● Data in this exercise
• • •

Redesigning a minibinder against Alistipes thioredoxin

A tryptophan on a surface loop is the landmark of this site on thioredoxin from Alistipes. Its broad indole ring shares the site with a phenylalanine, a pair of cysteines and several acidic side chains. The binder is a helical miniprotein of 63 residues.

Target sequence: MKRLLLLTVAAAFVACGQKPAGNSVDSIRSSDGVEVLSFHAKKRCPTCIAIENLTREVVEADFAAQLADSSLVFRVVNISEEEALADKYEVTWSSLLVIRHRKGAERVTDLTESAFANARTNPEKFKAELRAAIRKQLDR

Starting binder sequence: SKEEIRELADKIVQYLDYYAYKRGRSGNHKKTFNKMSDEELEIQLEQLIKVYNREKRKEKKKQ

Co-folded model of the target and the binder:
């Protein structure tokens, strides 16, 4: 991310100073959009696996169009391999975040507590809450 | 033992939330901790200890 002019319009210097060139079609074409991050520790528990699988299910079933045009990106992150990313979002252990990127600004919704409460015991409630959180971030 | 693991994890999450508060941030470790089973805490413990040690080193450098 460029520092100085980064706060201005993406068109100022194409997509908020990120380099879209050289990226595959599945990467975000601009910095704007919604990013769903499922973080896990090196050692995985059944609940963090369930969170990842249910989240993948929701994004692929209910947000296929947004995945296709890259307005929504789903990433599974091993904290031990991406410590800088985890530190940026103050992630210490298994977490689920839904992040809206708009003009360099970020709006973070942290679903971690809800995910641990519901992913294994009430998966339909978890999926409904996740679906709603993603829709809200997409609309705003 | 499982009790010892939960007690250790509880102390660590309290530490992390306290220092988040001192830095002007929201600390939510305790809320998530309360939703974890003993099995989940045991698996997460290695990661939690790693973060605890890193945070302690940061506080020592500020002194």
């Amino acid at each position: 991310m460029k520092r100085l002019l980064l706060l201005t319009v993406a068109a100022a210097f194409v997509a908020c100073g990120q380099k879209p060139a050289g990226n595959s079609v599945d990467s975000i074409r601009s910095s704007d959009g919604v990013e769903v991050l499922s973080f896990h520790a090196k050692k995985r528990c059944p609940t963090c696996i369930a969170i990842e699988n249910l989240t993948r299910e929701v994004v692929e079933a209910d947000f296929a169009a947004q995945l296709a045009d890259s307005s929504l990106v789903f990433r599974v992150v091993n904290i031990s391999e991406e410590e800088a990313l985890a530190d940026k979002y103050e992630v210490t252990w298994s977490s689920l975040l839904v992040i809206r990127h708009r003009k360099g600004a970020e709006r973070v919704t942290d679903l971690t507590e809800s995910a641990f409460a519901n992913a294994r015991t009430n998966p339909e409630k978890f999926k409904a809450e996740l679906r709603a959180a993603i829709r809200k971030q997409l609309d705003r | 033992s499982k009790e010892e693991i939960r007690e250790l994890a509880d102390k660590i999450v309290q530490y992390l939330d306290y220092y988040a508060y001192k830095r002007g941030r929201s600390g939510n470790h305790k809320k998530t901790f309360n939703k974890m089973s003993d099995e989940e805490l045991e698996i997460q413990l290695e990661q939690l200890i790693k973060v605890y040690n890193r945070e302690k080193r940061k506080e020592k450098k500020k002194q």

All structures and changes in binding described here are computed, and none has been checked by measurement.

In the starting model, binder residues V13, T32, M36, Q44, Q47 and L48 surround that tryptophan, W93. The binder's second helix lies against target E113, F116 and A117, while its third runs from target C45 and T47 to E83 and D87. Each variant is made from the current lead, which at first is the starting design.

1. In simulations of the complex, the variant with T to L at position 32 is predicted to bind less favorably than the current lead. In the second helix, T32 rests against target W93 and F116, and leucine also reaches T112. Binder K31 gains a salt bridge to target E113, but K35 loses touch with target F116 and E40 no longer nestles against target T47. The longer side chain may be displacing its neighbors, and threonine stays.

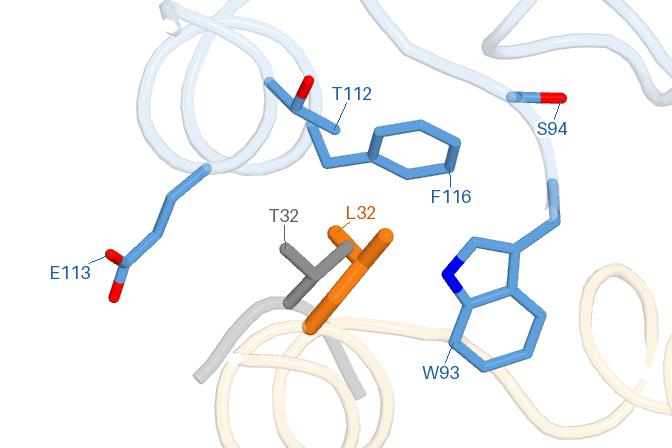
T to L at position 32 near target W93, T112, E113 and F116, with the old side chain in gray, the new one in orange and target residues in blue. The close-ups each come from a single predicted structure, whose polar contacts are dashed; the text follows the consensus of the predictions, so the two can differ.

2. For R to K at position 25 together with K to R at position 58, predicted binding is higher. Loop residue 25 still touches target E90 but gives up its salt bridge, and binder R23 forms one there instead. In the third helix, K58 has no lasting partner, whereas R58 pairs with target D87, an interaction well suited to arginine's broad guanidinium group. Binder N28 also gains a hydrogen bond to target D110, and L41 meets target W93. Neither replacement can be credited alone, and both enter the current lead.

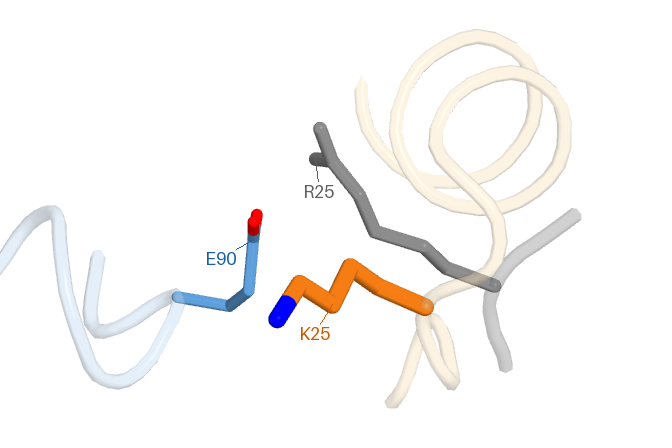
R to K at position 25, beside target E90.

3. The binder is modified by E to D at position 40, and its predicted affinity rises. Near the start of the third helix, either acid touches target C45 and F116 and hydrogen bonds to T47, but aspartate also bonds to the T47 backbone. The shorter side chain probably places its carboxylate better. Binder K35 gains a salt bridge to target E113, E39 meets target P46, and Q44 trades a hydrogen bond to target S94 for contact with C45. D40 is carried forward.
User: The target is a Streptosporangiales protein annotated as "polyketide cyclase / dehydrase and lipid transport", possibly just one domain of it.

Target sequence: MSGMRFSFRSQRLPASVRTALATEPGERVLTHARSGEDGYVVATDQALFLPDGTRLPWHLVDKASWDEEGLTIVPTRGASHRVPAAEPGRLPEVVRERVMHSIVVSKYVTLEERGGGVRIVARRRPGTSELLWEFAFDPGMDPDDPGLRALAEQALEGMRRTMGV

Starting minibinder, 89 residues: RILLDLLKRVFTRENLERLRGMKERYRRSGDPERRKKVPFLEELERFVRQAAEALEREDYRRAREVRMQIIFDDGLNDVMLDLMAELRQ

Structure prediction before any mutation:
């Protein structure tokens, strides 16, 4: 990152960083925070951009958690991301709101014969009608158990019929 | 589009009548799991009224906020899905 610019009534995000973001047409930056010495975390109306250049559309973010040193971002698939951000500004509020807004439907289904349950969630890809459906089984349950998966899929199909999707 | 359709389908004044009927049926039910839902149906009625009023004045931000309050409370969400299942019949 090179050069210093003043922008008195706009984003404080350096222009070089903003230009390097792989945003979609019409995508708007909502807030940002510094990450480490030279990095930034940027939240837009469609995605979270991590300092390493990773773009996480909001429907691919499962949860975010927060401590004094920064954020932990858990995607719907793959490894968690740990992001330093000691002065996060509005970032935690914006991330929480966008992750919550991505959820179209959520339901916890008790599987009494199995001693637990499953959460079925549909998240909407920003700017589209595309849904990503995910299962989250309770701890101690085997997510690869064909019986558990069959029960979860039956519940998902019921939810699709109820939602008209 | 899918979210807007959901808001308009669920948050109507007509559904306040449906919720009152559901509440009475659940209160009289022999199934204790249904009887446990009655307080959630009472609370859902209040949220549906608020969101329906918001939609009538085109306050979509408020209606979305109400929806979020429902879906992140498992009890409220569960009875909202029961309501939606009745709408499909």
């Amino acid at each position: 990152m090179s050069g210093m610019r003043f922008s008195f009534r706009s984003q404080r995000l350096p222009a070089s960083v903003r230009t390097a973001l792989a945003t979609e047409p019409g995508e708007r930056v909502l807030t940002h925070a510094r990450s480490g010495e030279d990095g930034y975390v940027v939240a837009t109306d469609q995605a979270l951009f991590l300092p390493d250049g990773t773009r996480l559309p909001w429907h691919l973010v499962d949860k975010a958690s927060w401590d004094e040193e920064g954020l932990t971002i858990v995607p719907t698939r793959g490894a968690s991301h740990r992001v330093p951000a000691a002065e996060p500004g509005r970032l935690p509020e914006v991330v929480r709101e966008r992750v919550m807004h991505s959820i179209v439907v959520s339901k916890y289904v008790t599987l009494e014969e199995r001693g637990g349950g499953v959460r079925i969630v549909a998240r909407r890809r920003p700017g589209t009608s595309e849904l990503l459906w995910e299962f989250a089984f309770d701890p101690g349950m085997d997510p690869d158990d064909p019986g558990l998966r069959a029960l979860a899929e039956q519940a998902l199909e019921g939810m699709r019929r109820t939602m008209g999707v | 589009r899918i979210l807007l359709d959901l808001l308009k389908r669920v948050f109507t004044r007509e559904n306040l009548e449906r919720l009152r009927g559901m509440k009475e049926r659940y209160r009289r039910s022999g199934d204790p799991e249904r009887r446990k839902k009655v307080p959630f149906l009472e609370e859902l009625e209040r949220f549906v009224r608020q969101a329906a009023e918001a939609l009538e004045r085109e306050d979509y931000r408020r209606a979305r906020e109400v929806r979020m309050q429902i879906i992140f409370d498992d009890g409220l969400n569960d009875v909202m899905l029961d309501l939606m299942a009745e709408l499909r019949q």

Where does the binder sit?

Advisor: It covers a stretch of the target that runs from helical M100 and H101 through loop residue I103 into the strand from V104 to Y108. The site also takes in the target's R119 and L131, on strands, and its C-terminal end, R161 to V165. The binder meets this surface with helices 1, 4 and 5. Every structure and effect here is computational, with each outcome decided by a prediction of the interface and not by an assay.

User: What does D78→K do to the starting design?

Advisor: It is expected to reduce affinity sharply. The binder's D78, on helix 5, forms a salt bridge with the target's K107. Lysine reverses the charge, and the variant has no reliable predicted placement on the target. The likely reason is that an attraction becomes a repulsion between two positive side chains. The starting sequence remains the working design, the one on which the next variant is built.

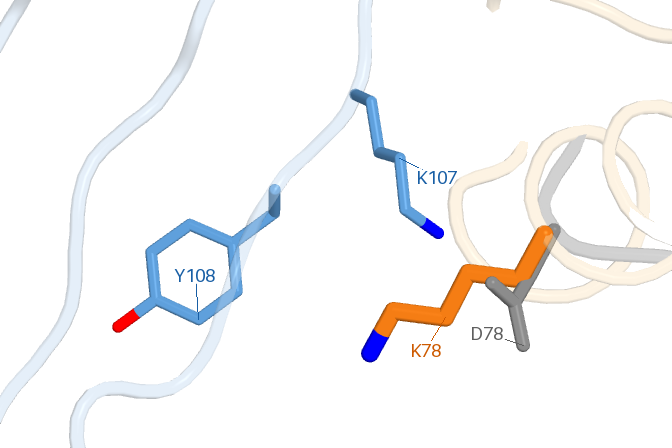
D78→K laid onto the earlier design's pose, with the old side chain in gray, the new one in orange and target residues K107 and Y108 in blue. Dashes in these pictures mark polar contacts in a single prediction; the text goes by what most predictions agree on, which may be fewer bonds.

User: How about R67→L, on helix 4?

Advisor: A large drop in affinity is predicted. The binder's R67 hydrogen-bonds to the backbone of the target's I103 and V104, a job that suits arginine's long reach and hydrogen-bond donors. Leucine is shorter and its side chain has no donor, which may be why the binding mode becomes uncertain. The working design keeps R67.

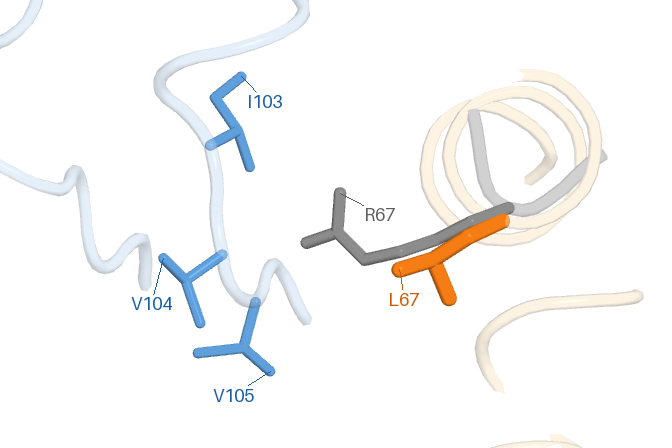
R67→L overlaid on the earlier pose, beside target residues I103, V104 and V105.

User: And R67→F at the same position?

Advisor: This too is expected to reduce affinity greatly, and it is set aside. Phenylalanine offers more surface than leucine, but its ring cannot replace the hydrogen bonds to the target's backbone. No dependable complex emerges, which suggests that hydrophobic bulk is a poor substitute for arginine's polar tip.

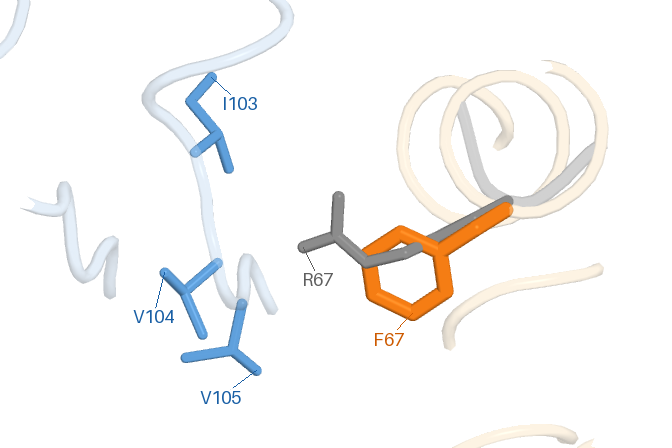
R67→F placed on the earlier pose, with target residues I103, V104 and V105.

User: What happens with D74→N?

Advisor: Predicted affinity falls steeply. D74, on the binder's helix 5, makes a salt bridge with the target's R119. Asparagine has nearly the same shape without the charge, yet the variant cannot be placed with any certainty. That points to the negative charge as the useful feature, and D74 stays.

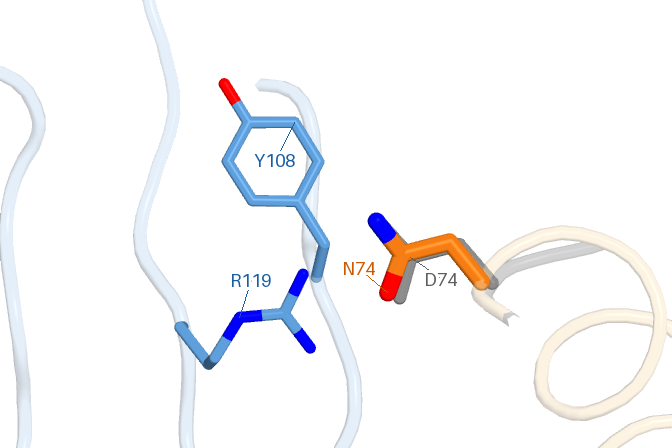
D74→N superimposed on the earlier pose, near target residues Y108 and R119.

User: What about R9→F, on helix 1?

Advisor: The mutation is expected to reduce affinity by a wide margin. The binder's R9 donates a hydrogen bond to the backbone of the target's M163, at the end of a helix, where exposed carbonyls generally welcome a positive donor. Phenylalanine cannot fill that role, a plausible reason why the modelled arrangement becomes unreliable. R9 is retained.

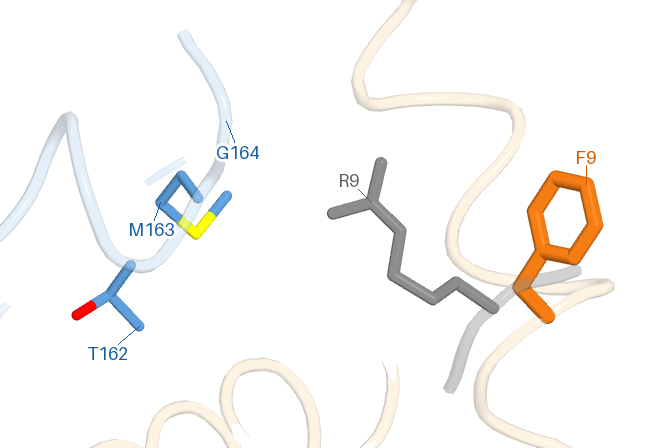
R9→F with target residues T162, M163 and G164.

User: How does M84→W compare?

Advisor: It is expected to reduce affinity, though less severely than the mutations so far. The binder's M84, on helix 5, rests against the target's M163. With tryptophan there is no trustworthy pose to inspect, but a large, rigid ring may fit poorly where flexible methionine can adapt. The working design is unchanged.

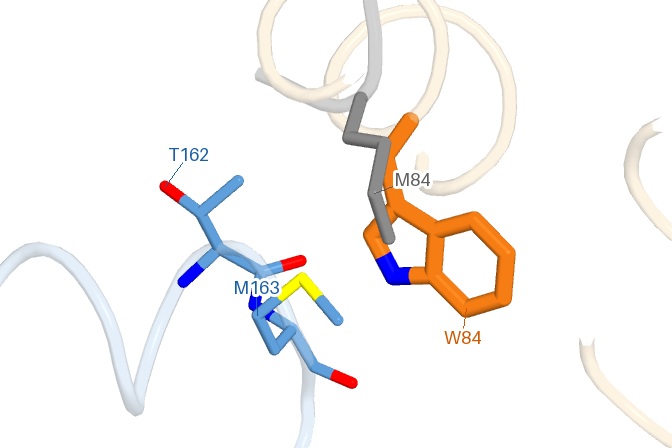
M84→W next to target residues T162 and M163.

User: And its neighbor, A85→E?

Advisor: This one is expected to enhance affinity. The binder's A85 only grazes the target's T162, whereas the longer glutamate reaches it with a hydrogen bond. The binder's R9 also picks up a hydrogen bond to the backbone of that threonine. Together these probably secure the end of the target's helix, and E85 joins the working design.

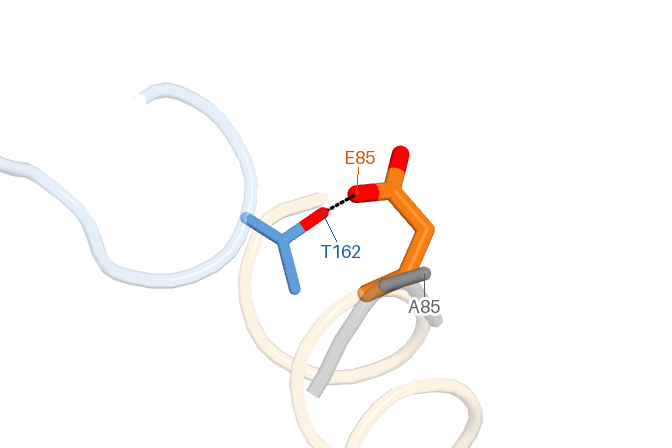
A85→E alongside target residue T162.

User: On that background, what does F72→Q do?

• • •

● What to work on
Look in the material above for the line with "D78→K laid onto" and the line with "Advisor: A large", and transcribe exactly those lines and all lines between them, nothing more.

● Answer box
D78→K laid onto the earlier design's pose, with the old side chain in gray, the new one in orange and target residues K107 and Y108 in blue. Dashes in these pictures mark polar contacts in a single prediction; the text goes by what most predictions agree on, which may be fewer bonds.

User: How about R67→L, on helix 4?

Advisor: A large drop in affinity is predicted. The binder's R67 hydrogen-bonds to the backbone of the target's I103 and V104, a job that suits arginine's long reach and hydrogen-bond donors. Leucine is shorter and its side chain has no donor, which may be why the binding mode becomes uncertain. The working design keeps R67.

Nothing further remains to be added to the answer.